WHAT YOU HAVE TO DO | Below are records with pictures in them. Output exactly the lines from the one with "## Mutant 7: E61Y" through the one with "## Mutant 8: H49N", both included, and leave every picture out; give only those lines.
___ INPUT FOR THIS TASK ___
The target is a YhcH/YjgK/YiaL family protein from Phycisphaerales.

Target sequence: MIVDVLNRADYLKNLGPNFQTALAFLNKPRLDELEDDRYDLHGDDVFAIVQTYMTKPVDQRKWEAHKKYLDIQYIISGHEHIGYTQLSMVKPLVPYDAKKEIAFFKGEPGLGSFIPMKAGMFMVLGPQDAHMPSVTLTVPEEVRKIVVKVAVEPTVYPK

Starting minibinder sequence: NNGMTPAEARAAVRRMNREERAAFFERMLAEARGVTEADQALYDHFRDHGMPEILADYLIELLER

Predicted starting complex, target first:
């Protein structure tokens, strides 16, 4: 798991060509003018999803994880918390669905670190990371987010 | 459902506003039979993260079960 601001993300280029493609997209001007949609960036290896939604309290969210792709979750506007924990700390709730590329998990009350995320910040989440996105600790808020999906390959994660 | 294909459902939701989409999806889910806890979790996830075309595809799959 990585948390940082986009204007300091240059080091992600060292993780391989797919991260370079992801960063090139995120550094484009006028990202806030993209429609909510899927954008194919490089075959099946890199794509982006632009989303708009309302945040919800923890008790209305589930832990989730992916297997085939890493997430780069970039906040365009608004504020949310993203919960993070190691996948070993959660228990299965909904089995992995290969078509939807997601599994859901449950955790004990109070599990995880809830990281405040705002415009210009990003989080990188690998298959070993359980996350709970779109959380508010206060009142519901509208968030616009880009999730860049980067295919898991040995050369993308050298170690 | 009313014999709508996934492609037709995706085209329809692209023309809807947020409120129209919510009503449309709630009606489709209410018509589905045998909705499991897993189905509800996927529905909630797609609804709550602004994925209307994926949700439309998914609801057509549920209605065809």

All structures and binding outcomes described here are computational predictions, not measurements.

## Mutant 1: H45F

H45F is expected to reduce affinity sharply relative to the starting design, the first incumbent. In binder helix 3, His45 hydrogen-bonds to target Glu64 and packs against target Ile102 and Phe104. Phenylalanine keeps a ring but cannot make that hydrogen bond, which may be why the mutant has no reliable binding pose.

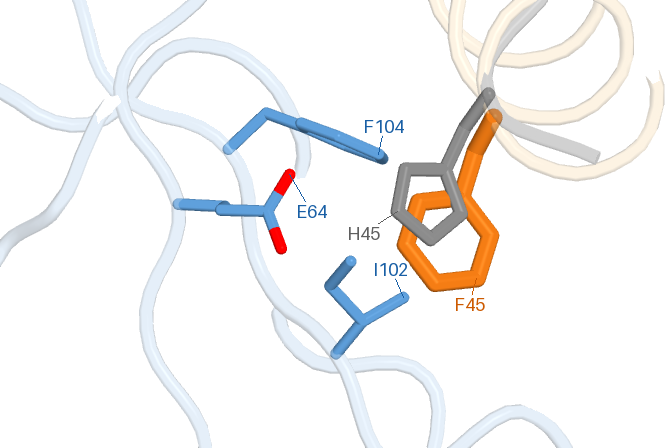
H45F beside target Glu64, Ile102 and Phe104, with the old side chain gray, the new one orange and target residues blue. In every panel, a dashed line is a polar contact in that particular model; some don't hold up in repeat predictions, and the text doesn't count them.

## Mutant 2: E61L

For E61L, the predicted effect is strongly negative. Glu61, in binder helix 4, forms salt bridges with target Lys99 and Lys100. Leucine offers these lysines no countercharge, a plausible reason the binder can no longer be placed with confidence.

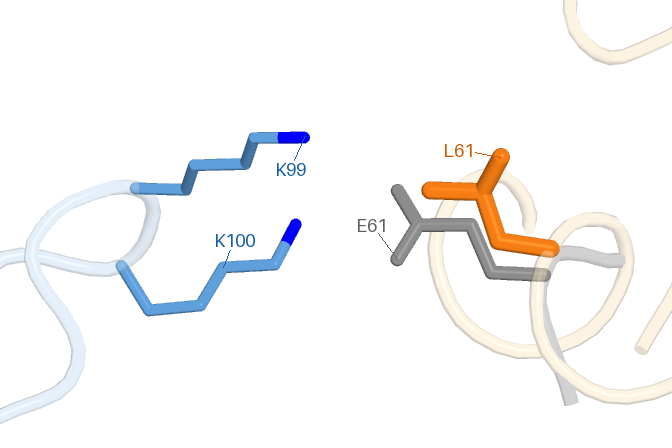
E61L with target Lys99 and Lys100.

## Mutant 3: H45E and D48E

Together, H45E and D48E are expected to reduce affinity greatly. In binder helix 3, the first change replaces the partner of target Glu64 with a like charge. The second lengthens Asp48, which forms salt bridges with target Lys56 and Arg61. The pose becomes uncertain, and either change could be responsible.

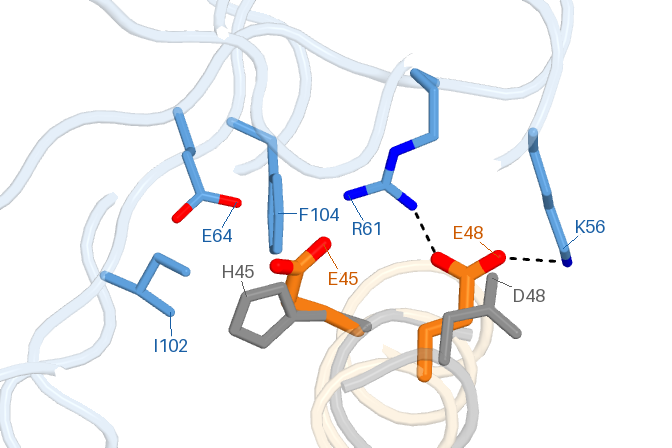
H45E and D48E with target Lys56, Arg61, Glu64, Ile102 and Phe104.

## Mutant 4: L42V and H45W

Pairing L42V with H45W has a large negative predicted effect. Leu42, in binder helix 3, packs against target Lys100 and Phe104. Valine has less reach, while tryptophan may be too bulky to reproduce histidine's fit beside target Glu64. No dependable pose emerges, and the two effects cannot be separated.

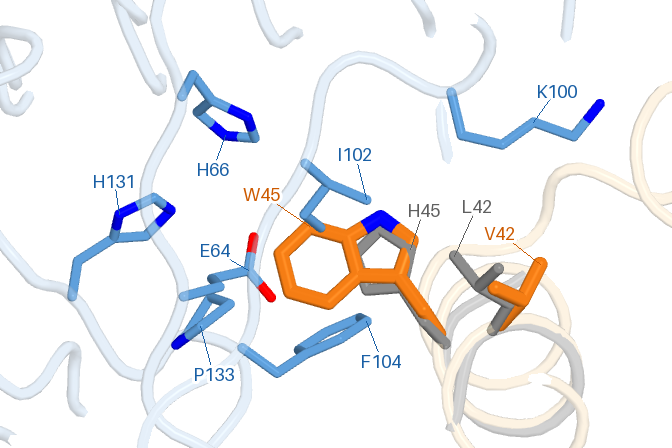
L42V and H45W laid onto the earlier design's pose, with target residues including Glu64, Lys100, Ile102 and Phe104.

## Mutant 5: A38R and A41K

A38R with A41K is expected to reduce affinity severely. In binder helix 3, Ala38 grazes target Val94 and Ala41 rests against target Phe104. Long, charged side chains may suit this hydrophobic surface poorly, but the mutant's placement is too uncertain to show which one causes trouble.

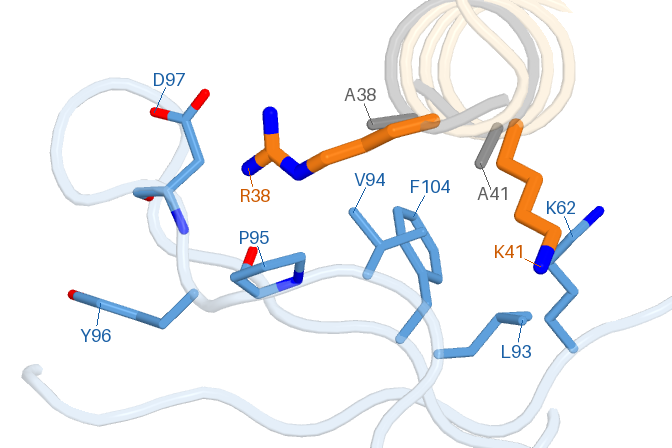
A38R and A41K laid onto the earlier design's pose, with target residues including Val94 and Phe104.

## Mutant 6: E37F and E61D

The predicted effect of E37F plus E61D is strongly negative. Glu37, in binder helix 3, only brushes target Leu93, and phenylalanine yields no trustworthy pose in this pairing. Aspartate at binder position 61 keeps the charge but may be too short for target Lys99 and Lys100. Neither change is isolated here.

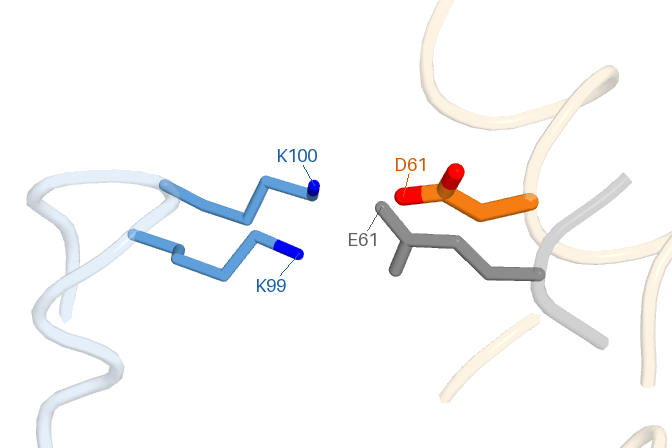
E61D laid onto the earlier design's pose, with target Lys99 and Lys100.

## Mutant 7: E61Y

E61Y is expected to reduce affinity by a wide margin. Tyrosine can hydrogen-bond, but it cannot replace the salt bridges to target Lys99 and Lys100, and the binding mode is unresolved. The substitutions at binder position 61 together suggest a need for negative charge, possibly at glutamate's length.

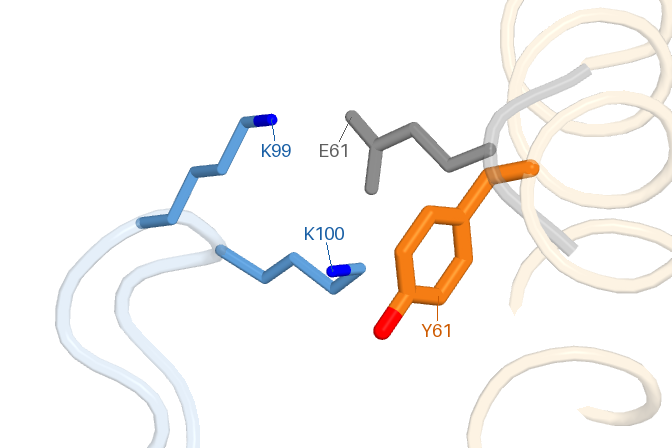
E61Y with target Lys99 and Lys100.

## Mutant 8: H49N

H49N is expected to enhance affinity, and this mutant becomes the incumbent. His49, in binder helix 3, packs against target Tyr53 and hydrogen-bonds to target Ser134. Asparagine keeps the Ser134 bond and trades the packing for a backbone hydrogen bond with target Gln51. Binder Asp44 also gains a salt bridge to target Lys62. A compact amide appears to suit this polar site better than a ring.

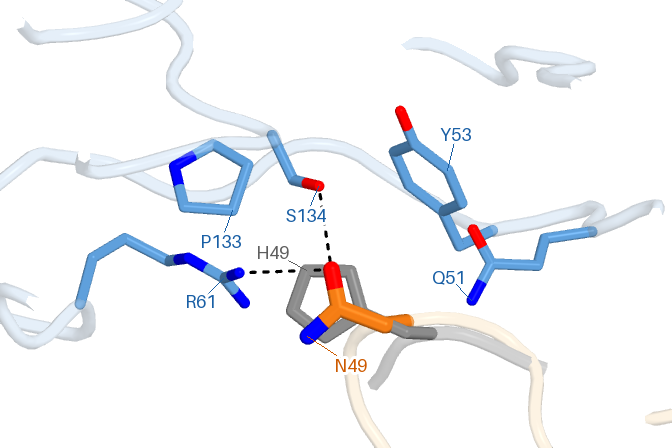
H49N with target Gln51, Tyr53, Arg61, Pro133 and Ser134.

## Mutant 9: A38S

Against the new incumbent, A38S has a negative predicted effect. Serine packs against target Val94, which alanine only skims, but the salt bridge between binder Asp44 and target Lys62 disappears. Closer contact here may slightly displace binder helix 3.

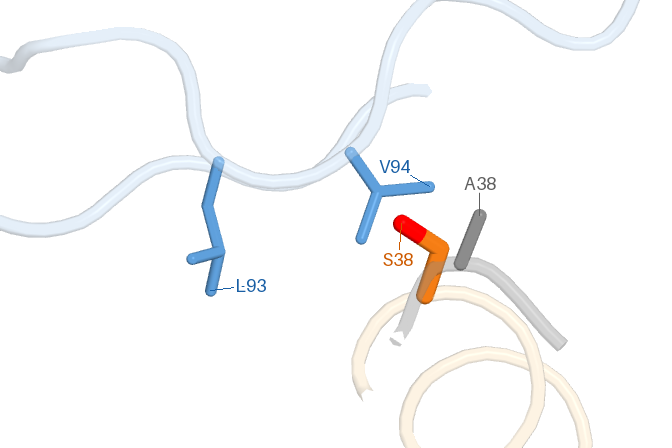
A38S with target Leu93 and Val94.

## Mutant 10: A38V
___
REPLY |
## Mutant 7: E61Y

E61Y is expected to reduce affinity by a wide margin. Tyrosine can hydrogen-bond, but it cannot replace the salt bridges to target Lys99 and Lys100, and the binding mode is unresolved. The substitutions at binder position 61 together suggest a need for negative charge, possibly at glutamate's length.

E61Y with target Lys99 and Lys100.

## Mutant 8: H49N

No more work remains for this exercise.